Micrometeorological measurements of nitrous oxide exchange above a cropland

N2O fluxes in a wheat/maize rotation system were measured using flux gradient methods combined with gas chromatograph (GC) technique. The mean precision of two repeated GC analyses for N2O concentration achieved to 0.27–0.46 ppbv, which could resolve N2O concentration differences in a low range of 0.39–0.65 ppbv. To maximize measurable N2O concentration differences, gradient measurements were conducted only after fertilization or under low wind conditions. During observation period, N2O flux ranged from −4.41 to 4.84 mgN2O m−2 h−1 for maize field, and from −2.82 to 3.59 mgN2O m−2 h−1 for wheat field. When gradient observation changed from two layers to four layers, the temporal variation of N2O flux reduced but the mean value changed less. Many negative N2O fluxes were found in maize and wheat fields even after fertilization. Nearly all of them were caused by negative N2O concentration differences.
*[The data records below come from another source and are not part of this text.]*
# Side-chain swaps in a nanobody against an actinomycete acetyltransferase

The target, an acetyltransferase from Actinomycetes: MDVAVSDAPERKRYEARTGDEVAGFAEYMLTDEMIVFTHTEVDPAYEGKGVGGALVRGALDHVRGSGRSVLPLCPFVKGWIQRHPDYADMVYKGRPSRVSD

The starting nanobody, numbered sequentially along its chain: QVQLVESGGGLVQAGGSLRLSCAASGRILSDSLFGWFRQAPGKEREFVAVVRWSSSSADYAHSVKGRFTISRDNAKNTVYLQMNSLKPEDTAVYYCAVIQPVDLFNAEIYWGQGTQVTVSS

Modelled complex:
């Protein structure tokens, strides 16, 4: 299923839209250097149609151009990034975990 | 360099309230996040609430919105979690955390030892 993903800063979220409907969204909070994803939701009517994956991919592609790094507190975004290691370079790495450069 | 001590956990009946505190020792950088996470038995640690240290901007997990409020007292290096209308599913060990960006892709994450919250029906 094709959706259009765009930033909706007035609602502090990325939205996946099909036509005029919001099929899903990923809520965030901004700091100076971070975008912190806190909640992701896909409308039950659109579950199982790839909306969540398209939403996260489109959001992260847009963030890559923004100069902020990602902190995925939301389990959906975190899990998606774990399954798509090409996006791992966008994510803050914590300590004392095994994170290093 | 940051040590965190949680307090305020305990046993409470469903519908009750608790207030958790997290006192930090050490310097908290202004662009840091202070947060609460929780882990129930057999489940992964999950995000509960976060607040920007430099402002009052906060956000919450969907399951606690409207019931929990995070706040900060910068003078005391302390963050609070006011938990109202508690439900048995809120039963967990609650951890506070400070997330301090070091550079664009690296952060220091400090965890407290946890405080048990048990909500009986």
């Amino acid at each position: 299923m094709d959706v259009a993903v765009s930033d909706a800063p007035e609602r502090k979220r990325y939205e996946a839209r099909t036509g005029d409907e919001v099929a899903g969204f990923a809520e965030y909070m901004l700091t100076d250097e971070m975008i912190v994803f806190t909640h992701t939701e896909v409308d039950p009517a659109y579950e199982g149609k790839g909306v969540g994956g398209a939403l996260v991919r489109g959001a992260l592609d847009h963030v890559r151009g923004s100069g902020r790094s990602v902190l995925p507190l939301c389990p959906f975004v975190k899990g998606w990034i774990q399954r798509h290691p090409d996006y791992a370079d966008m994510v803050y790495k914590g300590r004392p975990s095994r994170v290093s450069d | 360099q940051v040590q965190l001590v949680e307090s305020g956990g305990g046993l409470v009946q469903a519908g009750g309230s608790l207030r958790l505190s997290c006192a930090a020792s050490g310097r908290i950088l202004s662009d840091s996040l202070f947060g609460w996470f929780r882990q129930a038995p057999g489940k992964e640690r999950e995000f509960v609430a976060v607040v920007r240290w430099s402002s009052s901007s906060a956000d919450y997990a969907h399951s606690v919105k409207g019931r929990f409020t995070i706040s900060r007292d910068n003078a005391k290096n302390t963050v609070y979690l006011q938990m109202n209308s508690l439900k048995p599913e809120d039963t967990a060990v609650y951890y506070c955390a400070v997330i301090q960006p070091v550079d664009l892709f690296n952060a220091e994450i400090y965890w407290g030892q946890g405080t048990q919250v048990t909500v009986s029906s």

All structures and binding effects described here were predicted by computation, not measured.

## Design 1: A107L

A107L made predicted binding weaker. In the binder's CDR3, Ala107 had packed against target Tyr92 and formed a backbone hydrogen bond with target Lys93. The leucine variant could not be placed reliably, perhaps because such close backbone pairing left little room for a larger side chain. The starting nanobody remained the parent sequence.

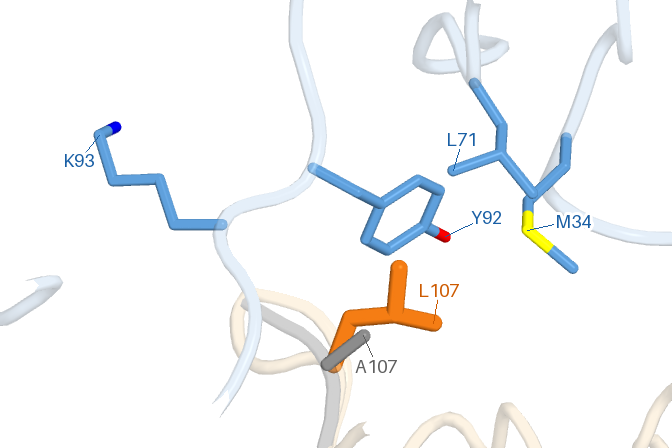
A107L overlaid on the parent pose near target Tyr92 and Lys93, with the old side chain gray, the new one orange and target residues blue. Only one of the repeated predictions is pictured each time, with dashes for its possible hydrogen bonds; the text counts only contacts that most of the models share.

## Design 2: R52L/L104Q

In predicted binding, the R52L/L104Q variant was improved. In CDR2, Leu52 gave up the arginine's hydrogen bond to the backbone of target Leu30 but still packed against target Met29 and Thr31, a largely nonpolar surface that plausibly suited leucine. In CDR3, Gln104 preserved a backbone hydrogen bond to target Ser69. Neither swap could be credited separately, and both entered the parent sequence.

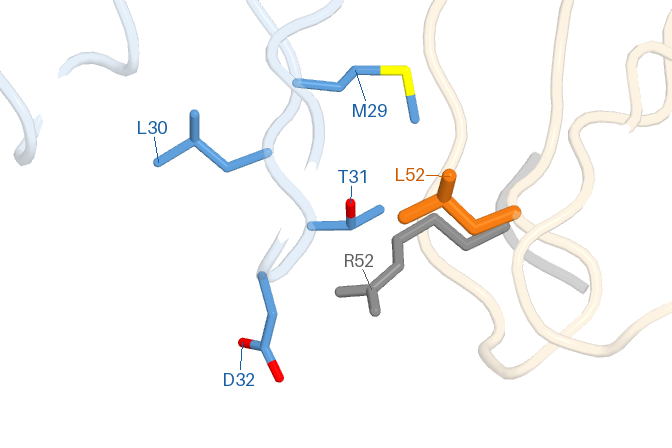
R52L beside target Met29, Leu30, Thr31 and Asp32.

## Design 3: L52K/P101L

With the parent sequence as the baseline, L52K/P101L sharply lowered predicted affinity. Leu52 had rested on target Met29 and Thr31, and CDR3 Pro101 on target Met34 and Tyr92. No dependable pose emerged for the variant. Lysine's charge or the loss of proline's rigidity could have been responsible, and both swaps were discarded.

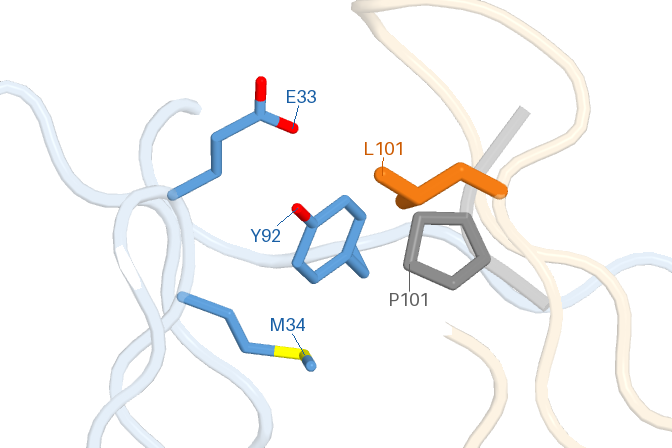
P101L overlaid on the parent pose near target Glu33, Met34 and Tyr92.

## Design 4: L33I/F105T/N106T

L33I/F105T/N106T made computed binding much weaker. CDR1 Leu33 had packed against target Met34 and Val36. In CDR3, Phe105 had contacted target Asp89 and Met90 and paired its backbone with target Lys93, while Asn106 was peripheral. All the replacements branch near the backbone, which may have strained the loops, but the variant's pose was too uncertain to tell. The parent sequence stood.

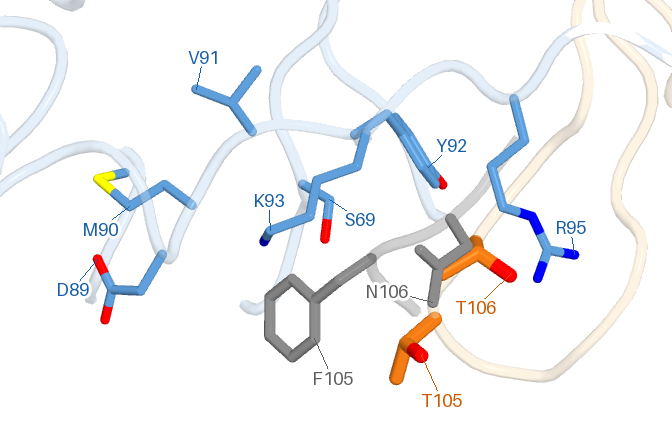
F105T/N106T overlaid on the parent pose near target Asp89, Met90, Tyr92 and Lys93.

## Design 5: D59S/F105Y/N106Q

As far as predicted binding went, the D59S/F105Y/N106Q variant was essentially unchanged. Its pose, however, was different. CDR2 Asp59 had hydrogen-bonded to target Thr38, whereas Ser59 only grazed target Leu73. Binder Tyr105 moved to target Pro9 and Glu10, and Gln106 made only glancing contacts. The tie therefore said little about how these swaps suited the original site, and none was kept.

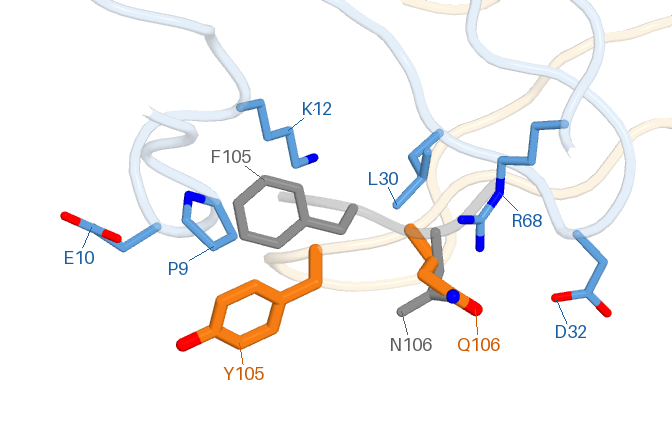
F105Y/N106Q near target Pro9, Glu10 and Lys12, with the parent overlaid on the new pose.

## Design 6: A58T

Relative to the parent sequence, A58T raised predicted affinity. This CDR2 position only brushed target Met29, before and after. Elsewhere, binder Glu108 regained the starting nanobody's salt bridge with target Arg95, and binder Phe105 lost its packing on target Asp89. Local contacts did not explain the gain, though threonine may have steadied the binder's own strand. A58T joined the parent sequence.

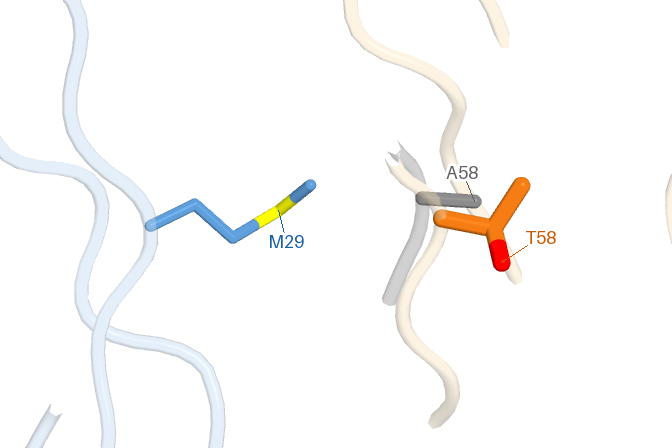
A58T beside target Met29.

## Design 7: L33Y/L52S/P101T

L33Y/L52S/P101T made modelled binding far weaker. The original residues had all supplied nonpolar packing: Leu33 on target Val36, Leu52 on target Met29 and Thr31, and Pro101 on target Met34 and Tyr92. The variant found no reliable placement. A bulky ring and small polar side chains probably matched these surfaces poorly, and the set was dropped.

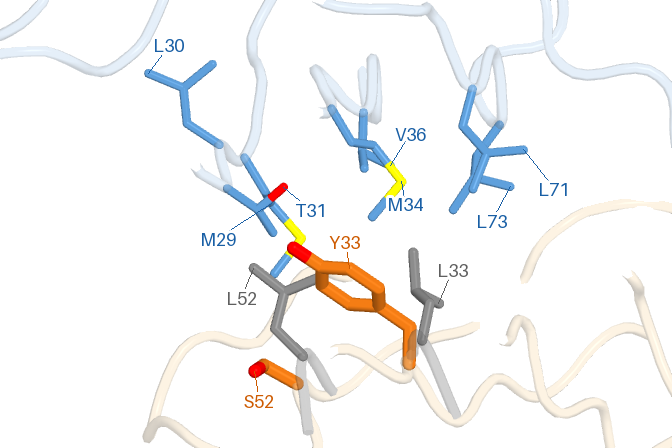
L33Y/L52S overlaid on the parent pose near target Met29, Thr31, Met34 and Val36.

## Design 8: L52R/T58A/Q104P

During four days' observation in maize field, a mean N2O flux of −0.75 mgN2O m−2 h−1 was found in the daytime and could not be simply attributed to the temporal variation of N2O flux. N2O flux determined by the aerodynamic method (Fa) and the Bowen ratio/energy balance method (Fb) were in a good agreement and statistically significant. The ratio of Fa to Fb increased linearly with energy balance ratio (EBR) obtained by the aerodynamic method in the daytime when EBR is larger than 0.3. It is the first time to give a quantitative description for the impact of energy closure on N2O flux, and show a possible way to improve the data quality under the condition of poor energy balance.